Услышал наш разговор лесничий и доложил директору. Директор приказал разыскать вот этого дятла. – Матвеич кивает на Сапигу. –Он тогда трактористом  у нас работал.
-Ну прям дятла… - Ворчит Иван.
-А хто ты. Блин такой устроил мне концерт. Вобщем, вижу секретарша готовит  новогодний пакет сторожам и  рабочим гаража, и отдельно пихает водку, вино, пиво. Прошу: «Люда, оставь пока выпивку в конторе, а ночью я унесу в сторожку. Утром придут, выпьют». Как чувствовал, что и этот напарник нажрется. Она же взяла и отнесла им – нате, кушайте, пейте! Ну те, ладно, выпили и домой разошлись, а этот «накушался» и дрыхнет на кушетке в сторожке.

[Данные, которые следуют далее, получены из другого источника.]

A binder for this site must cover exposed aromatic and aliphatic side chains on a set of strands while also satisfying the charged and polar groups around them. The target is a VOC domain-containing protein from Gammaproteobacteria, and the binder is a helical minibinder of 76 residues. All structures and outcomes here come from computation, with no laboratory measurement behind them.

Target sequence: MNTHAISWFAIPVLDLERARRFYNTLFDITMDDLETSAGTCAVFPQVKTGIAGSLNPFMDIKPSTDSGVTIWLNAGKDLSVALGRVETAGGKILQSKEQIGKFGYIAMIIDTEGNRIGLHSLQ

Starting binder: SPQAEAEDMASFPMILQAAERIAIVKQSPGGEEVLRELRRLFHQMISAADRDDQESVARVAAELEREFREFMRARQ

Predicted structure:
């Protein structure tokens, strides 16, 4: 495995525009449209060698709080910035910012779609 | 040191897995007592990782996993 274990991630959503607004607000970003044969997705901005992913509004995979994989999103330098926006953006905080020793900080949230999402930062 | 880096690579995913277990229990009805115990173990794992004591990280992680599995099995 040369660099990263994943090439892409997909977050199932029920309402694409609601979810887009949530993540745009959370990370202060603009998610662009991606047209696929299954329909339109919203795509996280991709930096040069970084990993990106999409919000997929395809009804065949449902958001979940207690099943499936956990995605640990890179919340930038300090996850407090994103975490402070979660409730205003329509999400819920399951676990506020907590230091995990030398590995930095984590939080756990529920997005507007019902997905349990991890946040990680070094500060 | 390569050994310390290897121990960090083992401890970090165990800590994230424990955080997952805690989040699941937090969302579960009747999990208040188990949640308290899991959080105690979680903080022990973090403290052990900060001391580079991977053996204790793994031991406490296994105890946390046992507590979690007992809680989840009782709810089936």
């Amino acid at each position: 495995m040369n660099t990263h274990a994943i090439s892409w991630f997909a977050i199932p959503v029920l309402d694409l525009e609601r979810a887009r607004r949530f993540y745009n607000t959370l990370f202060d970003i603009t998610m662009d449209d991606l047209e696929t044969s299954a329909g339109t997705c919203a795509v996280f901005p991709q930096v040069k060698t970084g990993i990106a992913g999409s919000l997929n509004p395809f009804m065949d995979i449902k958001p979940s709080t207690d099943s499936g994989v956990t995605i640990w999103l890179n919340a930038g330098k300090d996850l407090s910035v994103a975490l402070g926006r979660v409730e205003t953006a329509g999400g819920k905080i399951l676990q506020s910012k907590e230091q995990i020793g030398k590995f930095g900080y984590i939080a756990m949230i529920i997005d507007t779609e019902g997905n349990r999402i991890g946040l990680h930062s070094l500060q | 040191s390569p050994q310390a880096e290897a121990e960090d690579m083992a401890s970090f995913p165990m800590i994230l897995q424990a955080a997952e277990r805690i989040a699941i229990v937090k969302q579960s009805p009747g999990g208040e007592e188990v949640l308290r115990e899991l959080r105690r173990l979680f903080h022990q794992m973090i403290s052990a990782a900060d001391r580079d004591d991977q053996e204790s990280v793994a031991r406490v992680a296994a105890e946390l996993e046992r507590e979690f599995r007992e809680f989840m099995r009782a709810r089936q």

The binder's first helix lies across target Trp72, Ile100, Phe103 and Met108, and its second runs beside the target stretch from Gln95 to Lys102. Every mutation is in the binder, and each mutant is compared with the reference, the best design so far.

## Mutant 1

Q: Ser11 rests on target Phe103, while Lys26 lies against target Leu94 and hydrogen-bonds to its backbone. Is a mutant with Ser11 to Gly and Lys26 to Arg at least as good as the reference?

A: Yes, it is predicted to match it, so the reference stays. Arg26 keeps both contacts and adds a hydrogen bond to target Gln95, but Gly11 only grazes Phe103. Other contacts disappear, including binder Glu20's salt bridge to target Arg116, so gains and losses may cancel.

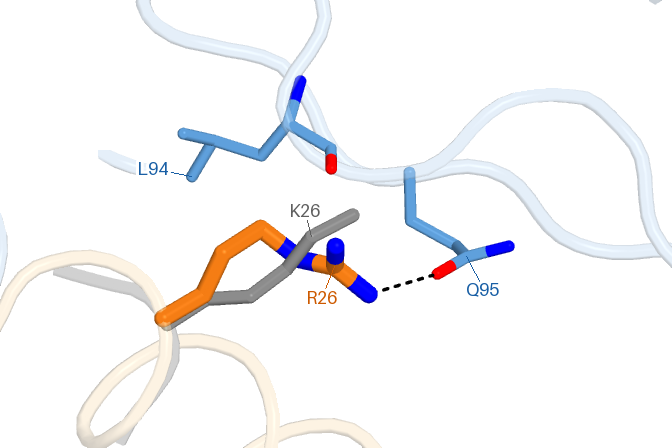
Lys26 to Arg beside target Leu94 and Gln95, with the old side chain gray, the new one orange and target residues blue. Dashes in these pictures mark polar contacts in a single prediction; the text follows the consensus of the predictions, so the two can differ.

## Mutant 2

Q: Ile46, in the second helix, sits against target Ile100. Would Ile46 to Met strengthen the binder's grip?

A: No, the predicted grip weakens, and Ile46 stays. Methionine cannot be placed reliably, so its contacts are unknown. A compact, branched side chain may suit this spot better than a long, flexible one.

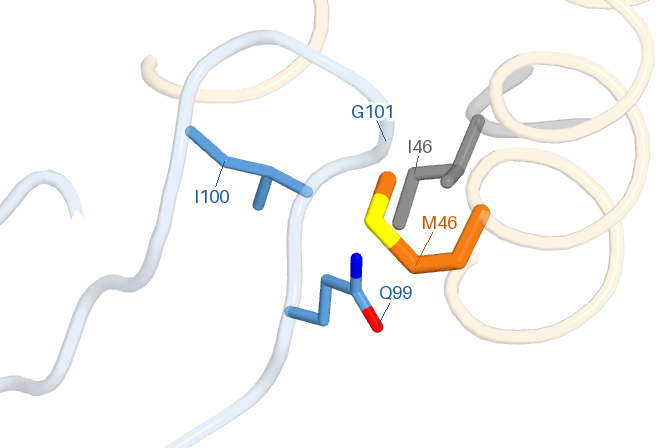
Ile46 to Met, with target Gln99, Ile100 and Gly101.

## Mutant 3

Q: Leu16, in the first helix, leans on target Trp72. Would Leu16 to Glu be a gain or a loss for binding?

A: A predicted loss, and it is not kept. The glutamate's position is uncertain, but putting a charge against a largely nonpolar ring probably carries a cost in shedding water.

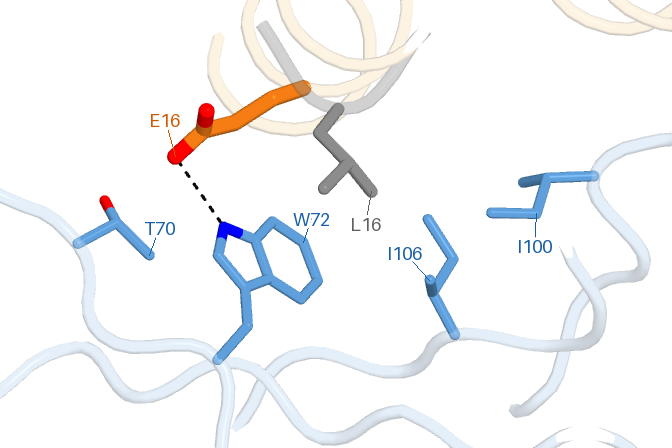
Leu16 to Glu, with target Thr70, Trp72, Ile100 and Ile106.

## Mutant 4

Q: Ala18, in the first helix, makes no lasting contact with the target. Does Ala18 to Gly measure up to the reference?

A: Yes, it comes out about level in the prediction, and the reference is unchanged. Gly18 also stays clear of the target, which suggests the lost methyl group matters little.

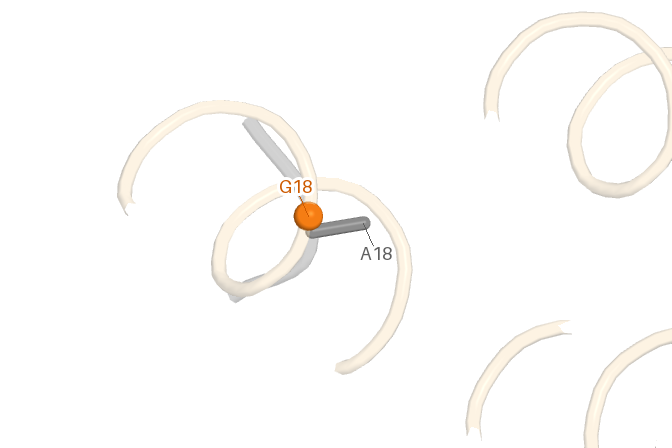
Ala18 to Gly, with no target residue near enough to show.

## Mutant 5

Стемнело, бужу: «Иди, Ваня, подежурь два часа, схожу домой переоденусь» Куда там готов и носом не ведет. Откроет глаз, хмыкнет и опять спать. Пошел в контору, в кабинете нашел спецовку, переоделся. Прихожу в сторожку, смотрю, а тут и Вова возвернулся на дежурство. А как же, пьяный, а помнит, что недопитое в сторожке осталось. Прихожу, а они в кружки алюминевые водку разливают и мне пододвигают – давай, мол, Матвеич, старый год проводим. Я им говорю: «Сейчас выпьете и оба на обход!» –А они в ответ гы-гы-гы… Ладно, говорю, я дежурю два часа, до 9-ти, потом вы – до часу. «Заметано!» - кричат. А оно вышло не заметано, а намотано. Отдежурил я свои два часа, а мороз надо сказать, градусов 12, и ветерок со снежком. Пробирает, я тебе дам.

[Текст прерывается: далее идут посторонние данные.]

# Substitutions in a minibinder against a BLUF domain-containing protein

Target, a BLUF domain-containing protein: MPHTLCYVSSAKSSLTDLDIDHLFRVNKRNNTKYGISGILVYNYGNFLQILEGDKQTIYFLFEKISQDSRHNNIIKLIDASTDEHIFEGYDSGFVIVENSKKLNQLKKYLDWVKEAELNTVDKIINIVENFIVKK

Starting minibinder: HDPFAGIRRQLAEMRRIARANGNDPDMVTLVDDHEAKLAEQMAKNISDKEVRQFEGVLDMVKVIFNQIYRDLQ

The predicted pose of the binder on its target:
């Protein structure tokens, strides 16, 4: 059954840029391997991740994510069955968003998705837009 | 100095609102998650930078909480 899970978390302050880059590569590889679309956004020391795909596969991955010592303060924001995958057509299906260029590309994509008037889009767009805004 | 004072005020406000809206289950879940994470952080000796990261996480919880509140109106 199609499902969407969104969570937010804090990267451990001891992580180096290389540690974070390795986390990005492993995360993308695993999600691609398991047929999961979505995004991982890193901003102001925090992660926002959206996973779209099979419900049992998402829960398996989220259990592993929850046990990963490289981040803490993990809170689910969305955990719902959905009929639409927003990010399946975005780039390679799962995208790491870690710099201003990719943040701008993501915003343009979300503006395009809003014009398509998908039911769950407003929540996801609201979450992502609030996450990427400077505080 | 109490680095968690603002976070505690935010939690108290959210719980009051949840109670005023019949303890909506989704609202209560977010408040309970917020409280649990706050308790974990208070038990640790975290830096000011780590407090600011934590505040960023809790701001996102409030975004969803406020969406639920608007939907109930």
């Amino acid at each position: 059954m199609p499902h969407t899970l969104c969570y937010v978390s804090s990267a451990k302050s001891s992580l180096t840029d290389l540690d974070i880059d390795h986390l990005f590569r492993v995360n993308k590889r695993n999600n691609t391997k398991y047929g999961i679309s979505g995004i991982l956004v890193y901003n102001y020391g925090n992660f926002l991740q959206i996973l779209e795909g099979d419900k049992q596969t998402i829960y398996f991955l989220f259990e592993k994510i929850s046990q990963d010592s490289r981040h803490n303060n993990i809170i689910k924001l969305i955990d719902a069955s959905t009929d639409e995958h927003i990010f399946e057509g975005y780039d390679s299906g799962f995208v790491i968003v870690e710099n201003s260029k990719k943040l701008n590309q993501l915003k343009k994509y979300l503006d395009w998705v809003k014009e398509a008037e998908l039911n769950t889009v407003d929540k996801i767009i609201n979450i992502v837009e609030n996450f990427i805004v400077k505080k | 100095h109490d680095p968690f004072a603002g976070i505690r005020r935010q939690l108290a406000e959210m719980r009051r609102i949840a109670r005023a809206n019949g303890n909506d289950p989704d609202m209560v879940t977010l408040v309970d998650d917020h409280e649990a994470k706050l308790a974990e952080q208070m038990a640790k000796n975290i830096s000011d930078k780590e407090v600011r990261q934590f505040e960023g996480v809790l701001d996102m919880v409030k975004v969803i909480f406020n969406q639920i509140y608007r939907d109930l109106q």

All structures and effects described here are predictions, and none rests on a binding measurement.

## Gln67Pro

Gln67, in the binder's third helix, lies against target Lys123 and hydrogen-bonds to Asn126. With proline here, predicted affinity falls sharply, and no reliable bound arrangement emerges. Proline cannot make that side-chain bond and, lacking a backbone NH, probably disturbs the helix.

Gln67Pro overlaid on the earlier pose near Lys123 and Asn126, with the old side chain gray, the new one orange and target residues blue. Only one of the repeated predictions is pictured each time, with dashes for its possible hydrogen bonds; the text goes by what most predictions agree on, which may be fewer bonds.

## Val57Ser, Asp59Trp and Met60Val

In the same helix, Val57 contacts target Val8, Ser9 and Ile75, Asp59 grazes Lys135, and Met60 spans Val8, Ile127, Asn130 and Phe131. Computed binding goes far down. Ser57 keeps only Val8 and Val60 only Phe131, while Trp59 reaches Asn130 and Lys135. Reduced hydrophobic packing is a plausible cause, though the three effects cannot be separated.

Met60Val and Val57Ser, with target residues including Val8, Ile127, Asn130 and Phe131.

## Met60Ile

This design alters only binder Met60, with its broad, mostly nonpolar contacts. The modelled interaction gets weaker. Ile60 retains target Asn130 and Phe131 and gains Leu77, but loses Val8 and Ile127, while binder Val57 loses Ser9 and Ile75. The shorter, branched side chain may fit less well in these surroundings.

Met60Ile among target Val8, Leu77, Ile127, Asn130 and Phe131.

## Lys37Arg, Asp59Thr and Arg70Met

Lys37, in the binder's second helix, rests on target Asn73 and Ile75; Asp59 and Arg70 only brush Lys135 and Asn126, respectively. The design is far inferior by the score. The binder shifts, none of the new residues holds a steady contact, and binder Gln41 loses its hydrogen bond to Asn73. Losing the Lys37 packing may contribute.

Прихожу в сторожку в девять и вижу сцену: Вовка на кушетке, а этот под столом на цементном полу. Кричу: «Рота, подъем! Выходи строится!» Тот ханыга и не шевельнулся, а этот под столом хочет вскочить да столешница не пускает. Он об нее затылком трах, трах! и на пол мордой. Посмотрел я на эту комедь, показал ему пинком направление, он на карачках и выполз наружу. Я ему:
- На фонарь! Иди, подежурь два часа, а потом охламона разбудишь, а я пойду чайку попью горяченького! – А сам думаю: «Выйдет на свежий воздух протрезвеет, совесть вернется» Да куда там. Вываливает он из сторожки и мне в спину орет благим матом. Орет, значит:
-Кровопивец! Жизни нам, трудягам, не даешь. Мы вкалываем на вас, дармоедов, а вы на нас ездите… - И  орет так,  что в  самых дальних квартирах лесхозовского поселка свет зажегся. «Ну мерзавец» - думаю, вернусь, наваляю.
-Ты, Матвеич, поосторожнее в выражениях. – Вставляет Иван.

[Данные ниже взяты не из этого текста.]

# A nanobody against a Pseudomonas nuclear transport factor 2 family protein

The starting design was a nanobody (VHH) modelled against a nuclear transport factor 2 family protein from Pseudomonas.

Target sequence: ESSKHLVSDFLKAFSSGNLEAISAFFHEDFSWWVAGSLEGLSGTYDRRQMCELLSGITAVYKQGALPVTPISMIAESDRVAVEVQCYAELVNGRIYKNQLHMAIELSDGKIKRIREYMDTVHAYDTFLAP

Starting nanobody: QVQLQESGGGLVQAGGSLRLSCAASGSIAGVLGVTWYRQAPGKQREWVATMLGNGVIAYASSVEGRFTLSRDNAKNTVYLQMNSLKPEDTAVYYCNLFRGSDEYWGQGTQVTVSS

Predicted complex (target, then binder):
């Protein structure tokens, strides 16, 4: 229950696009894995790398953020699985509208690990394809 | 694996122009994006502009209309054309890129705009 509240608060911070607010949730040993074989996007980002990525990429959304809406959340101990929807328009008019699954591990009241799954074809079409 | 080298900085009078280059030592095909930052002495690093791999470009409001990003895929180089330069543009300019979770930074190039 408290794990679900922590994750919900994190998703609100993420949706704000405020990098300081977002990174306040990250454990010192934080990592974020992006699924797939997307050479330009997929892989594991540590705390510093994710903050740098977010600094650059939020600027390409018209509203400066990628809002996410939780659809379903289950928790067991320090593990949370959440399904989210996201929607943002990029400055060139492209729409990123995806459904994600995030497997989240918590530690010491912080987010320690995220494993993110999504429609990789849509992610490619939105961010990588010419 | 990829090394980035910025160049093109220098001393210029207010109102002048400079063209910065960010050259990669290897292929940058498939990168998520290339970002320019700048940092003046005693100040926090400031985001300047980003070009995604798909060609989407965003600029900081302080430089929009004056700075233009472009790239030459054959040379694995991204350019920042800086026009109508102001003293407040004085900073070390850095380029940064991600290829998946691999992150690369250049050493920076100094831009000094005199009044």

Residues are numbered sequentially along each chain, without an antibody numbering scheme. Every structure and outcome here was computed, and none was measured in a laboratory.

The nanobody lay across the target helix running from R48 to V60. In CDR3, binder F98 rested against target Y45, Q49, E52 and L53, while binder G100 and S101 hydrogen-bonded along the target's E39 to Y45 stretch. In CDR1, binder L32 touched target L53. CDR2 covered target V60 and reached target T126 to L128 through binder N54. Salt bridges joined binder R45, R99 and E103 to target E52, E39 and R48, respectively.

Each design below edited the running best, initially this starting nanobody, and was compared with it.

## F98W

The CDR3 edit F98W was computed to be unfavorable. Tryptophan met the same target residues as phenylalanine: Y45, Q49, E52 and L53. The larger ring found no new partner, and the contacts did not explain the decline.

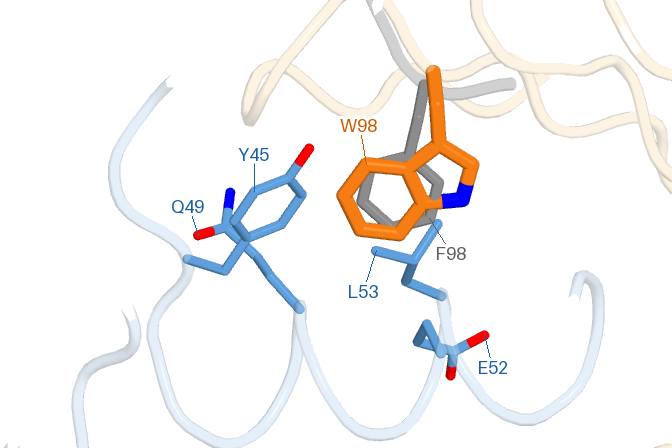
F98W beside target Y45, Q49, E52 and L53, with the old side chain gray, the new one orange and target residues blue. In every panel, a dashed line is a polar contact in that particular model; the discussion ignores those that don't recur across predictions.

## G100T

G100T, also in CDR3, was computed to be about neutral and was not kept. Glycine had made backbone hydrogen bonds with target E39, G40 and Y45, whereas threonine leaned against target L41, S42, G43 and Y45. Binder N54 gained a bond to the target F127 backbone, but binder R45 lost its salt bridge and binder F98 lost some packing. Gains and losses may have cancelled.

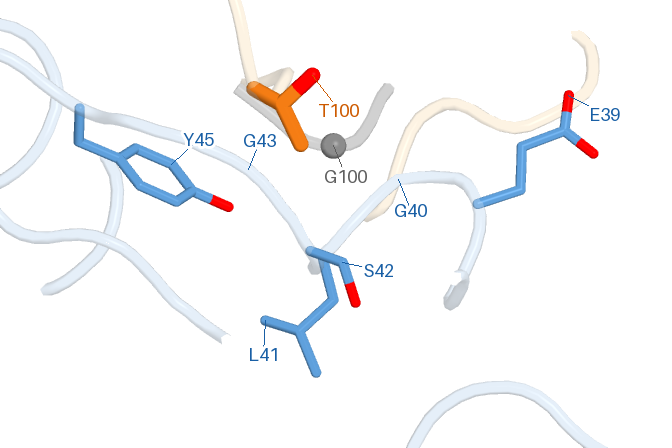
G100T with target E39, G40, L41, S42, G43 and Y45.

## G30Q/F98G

-Что? Поосторожней… А как еще тебя назвать. И вот представь, пока я заваривал и пил чай, он не то что по аллее ходил, а стоял под моим окном и орал херню всякую про пролетариат, буржуев, революцию. Начитанный оказался. Вобщем, не дал мне отдохнуть. Выскочил я, чтобы пресечь эту большевицкую агитацию, а он забежал в сторожку и закрыл дверь на швабру, выглядывает в окно и рожи мне корчит. Обидно так, что даже сейчас руки чешутся врезать ему по роже.
-Ладно ты, Матвеич, вспомнил бы что поинтереснее – на всякий случай отодвинулся подальше Иван.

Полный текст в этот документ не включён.